Moss’s face went red, and little veins began to stand out in his forehead. “I am not the ass-lover amongst us—”
“No,” Starr interrupted calmly, “I am. And if you two can’t shut up, kindly remember that I am not overly fussy about my partners being willing and that I am more than ready to try someone I have until now considered off-limits.”
As threats went, it was pretty darn efficient. The two men continued to scowl at each other, but otherwise fell silent. But they’d obviously been around Starr a long time, and would have had plenty of firsthand experience about how ugly he could get. And how far he would go.
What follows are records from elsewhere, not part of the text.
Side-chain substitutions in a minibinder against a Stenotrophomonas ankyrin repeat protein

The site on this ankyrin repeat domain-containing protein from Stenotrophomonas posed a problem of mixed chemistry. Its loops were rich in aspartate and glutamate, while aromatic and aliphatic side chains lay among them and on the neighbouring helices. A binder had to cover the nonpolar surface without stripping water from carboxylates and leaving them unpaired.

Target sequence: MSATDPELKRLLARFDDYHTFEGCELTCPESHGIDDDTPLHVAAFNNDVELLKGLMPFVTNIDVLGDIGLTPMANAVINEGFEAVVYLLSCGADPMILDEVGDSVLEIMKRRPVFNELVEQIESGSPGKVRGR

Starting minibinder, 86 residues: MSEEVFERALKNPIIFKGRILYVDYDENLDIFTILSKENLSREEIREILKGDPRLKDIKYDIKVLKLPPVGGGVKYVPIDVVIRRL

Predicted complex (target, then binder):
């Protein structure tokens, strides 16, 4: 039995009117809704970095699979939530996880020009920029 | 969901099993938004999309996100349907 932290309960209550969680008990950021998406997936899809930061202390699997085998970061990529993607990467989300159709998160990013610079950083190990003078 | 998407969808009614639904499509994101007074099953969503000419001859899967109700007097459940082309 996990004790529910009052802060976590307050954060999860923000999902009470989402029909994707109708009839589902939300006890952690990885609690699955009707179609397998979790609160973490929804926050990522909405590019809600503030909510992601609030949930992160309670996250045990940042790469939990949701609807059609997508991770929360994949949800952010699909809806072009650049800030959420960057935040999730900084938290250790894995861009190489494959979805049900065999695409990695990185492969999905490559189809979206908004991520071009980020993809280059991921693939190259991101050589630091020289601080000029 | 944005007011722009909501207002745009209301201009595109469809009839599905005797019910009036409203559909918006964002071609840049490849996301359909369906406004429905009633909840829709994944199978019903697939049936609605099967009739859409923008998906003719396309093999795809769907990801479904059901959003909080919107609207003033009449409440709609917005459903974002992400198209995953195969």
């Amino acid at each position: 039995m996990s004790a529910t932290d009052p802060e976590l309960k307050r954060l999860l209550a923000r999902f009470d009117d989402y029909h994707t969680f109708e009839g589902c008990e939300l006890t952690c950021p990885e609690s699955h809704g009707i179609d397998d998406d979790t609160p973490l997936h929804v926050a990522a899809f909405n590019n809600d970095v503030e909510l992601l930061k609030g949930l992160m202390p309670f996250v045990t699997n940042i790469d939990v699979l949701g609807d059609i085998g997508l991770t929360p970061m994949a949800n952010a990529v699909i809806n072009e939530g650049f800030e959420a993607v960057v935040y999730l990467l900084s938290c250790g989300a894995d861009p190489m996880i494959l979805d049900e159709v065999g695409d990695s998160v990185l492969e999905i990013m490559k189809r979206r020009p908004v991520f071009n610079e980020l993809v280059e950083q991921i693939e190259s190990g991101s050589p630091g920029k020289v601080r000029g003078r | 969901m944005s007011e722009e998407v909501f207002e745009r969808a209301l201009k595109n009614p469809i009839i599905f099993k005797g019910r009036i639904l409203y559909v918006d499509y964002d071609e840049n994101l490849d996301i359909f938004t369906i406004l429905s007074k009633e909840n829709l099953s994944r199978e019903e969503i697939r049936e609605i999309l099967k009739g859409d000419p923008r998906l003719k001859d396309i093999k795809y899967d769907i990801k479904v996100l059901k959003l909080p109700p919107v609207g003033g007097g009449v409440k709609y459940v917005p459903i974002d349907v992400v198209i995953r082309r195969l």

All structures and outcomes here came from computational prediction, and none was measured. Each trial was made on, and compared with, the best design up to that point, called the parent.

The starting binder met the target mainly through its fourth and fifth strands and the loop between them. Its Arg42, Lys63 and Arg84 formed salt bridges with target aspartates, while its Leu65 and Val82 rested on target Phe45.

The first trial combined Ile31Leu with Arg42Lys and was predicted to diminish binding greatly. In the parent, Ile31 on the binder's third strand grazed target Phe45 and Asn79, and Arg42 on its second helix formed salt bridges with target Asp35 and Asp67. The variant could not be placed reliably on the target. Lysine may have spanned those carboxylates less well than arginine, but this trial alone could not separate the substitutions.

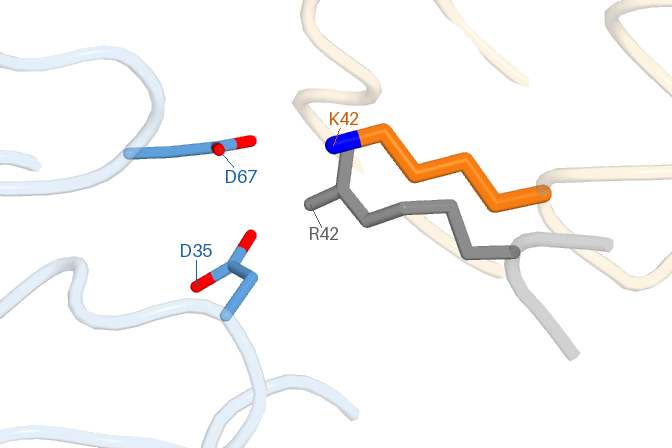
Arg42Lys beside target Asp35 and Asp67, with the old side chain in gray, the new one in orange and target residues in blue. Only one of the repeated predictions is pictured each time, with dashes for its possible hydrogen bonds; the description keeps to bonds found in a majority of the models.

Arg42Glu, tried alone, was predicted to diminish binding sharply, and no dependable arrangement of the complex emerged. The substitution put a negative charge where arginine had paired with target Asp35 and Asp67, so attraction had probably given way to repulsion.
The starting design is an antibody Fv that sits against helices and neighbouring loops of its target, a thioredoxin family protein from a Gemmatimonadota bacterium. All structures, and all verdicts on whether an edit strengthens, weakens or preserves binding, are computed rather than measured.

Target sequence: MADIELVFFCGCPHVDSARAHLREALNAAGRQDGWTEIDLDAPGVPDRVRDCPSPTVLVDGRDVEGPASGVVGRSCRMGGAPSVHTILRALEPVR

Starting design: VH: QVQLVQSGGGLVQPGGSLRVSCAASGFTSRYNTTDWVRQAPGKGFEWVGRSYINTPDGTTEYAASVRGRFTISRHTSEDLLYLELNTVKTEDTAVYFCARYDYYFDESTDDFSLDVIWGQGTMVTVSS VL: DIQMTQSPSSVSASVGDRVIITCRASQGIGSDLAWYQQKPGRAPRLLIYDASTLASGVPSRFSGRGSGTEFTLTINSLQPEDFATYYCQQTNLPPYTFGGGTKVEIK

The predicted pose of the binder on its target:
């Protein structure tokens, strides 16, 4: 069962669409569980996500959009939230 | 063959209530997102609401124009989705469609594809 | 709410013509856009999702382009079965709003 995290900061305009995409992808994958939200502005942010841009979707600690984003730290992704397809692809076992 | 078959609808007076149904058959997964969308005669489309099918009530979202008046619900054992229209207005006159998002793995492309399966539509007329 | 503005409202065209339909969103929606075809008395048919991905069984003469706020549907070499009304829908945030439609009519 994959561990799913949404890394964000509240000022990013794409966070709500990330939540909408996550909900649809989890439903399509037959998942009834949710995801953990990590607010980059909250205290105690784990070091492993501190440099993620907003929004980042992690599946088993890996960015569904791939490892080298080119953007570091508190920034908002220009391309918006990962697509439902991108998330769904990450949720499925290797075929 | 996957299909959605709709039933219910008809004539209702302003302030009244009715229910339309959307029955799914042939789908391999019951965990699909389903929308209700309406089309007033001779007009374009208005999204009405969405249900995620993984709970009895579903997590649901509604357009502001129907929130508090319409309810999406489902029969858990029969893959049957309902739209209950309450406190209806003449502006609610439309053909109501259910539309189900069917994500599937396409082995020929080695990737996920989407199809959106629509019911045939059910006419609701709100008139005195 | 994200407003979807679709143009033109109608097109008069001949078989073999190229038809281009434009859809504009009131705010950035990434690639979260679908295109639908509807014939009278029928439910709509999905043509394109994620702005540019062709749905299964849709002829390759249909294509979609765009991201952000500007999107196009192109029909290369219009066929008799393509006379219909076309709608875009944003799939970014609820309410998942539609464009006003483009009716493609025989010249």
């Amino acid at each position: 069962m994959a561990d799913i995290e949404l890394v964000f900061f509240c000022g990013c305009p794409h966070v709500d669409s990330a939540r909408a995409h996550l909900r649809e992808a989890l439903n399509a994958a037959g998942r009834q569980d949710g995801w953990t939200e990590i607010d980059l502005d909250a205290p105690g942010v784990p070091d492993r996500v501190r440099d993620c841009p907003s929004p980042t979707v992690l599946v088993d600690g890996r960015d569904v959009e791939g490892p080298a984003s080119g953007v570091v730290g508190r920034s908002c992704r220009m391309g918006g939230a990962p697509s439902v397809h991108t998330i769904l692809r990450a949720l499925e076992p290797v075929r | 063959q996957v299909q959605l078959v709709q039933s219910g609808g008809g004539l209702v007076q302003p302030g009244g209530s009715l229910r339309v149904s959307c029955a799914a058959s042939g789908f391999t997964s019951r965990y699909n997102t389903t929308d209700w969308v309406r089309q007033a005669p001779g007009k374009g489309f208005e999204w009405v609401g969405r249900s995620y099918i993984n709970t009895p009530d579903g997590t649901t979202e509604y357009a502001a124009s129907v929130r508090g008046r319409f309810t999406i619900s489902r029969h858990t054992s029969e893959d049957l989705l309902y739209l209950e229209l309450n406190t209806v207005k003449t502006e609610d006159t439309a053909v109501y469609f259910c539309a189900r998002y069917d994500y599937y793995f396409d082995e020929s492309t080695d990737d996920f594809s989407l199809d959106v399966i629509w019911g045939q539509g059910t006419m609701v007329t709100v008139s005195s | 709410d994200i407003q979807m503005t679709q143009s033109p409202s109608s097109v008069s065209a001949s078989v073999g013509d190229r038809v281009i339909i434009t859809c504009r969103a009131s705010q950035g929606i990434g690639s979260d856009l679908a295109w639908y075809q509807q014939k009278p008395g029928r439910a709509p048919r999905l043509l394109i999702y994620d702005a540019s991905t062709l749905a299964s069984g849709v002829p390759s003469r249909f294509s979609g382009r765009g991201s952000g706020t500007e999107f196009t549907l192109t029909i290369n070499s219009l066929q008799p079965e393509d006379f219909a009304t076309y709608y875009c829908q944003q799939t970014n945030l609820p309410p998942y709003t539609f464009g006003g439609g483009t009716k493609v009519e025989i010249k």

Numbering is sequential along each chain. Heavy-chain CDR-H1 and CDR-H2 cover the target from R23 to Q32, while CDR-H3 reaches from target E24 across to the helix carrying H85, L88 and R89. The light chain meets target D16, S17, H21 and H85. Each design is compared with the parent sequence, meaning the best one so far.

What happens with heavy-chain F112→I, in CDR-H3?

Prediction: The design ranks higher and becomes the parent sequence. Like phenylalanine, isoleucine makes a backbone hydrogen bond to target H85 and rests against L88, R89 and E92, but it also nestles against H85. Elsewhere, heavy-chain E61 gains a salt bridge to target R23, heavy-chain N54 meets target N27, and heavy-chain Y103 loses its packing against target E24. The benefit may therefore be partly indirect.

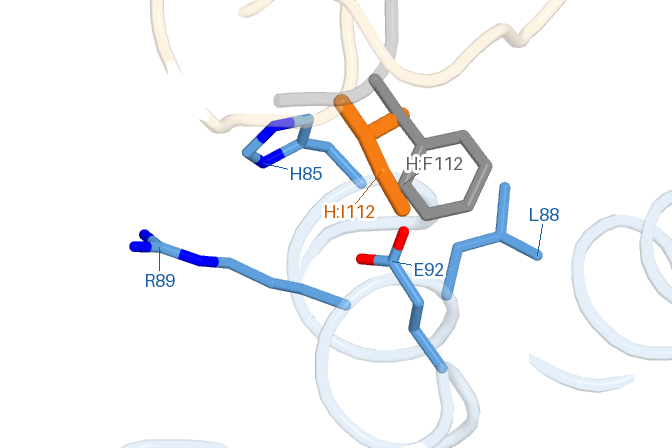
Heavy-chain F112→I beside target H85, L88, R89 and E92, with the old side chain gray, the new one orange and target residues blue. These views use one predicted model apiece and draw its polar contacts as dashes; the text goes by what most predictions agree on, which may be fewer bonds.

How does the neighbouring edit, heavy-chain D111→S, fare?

Starr walked across to the table and took the middle seat. Moss headed left, while Merle motioned me to the right. Lucky me got to sit between death and his righthand man. Not a place someone with a stomach as fragile as mine was feeling right now should really be.
As I pulled the chair up closer to the table, I looked up at the ceiling then around the walls again. There were no monitors to be seen, but there were guards hiding in the shadows. Surprisingly, they weren’t Iktar’s kin, but gray things with scaly skin and human extremities. They were armed—candlelight flickered across the barrels of the guns they held inhumanly still.